### [Record set]

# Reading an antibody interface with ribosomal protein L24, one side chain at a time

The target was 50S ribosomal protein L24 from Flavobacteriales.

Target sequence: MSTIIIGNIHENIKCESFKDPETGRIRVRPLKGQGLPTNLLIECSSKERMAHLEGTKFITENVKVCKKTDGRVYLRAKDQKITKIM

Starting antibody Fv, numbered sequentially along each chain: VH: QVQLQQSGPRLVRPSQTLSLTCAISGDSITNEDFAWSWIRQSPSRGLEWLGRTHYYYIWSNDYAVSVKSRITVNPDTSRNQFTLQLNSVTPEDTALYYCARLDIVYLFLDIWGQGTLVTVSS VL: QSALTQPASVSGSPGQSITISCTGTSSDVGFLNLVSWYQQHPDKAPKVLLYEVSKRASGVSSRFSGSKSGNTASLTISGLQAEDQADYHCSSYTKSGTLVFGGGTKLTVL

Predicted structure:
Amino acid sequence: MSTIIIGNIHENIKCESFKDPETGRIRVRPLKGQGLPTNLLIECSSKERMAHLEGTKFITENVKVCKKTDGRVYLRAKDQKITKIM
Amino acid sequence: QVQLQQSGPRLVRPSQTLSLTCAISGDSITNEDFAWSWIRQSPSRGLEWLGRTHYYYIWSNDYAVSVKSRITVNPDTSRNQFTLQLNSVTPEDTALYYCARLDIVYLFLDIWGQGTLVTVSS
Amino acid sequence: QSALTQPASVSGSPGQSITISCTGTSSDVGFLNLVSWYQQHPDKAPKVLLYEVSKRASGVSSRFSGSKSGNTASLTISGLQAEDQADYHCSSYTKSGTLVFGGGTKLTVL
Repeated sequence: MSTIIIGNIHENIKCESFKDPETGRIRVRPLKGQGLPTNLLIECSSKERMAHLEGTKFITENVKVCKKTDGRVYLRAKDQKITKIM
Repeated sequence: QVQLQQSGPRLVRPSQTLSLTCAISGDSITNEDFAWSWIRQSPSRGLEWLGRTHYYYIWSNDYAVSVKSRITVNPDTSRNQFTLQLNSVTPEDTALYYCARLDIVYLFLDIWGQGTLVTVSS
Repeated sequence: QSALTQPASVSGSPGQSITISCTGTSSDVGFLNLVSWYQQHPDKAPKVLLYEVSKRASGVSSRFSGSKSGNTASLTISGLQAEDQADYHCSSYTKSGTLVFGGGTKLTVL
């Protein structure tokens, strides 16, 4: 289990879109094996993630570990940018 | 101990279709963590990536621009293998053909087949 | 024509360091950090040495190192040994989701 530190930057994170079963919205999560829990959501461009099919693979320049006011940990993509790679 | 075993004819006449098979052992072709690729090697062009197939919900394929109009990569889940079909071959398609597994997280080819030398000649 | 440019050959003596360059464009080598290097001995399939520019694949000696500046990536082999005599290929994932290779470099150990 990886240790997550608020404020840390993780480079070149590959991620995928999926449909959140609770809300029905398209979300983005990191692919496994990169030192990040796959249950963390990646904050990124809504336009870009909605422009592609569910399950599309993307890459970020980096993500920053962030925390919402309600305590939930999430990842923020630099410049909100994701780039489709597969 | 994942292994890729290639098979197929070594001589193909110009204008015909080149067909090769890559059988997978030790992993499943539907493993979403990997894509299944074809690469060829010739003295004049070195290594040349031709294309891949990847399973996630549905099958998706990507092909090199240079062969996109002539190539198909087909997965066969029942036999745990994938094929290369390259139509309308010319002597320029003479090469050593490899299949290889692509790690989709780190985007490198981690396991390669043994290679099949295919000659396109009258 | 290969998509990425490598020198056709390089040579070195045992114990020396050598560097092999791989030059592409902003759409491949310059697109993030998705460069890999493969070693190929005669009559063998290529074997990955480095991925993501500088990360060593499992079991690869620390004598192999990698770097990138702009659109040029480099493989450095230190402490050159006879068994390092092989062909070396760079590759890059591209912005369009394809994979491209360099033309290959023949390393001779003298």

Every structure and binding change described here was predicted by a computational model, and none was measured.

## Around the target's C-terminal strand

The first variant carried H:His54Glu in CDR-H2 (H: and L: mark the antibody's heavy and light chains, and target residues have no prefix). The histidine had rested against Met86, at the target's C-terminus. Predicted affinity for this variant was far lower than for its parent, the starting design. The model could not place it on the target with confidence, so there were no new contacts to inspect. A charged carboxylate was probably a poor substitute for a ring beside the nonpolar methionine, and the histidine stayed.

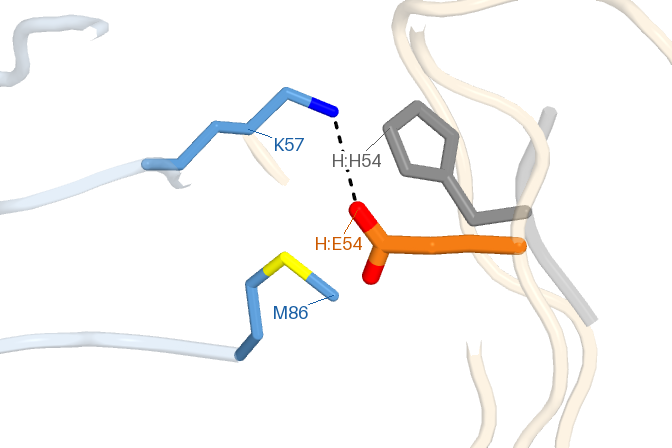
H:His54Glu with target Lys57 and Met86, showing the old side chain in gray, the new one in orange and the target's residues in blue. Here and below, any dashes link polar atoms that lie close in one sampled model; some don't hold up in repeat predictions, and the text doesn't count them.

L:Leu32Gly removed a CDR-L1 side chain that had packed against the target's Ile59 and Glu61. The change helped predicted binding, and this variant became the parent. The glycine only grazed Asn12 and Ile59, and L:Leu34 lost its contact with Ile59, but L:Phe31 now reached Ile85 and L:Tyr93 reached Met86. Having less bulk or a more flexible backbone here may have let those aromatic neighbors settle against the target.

### [Instructions for the task]
Wherever a line above contains the string "acid", copy that line.

### [Solution for this problem]
Amino acid sequence: MSTIIIGNIHENIKCESFKDPETGRIRVRPLKGQGLPTNLLIECSSKERMAHLEGTKFITENVKVCKKTDGRVYLRAKDQKITKIM
Amino acid sequence: QVQLQQSGPRLVRPSQTLSLTCAISGDSITNEDFAWSWIRQSPSRGLEWLGRTHYYYIWSNDYAVSVKSRITVNPDTSRNQFTLQLNSVTPEDTALYYCARLDIVYLFLDIWGQGTLVTVSS
Amino acid sequence: QSALTQPASVSGSPGQSITISCTGTSSDVGFLNLVSWYQQHPDKAPKVLLYEVSKRASGVSSRFSGSKSGNTASLTISGLQAEDQADYHCSSYTKSGTLVFGGGTKLTVL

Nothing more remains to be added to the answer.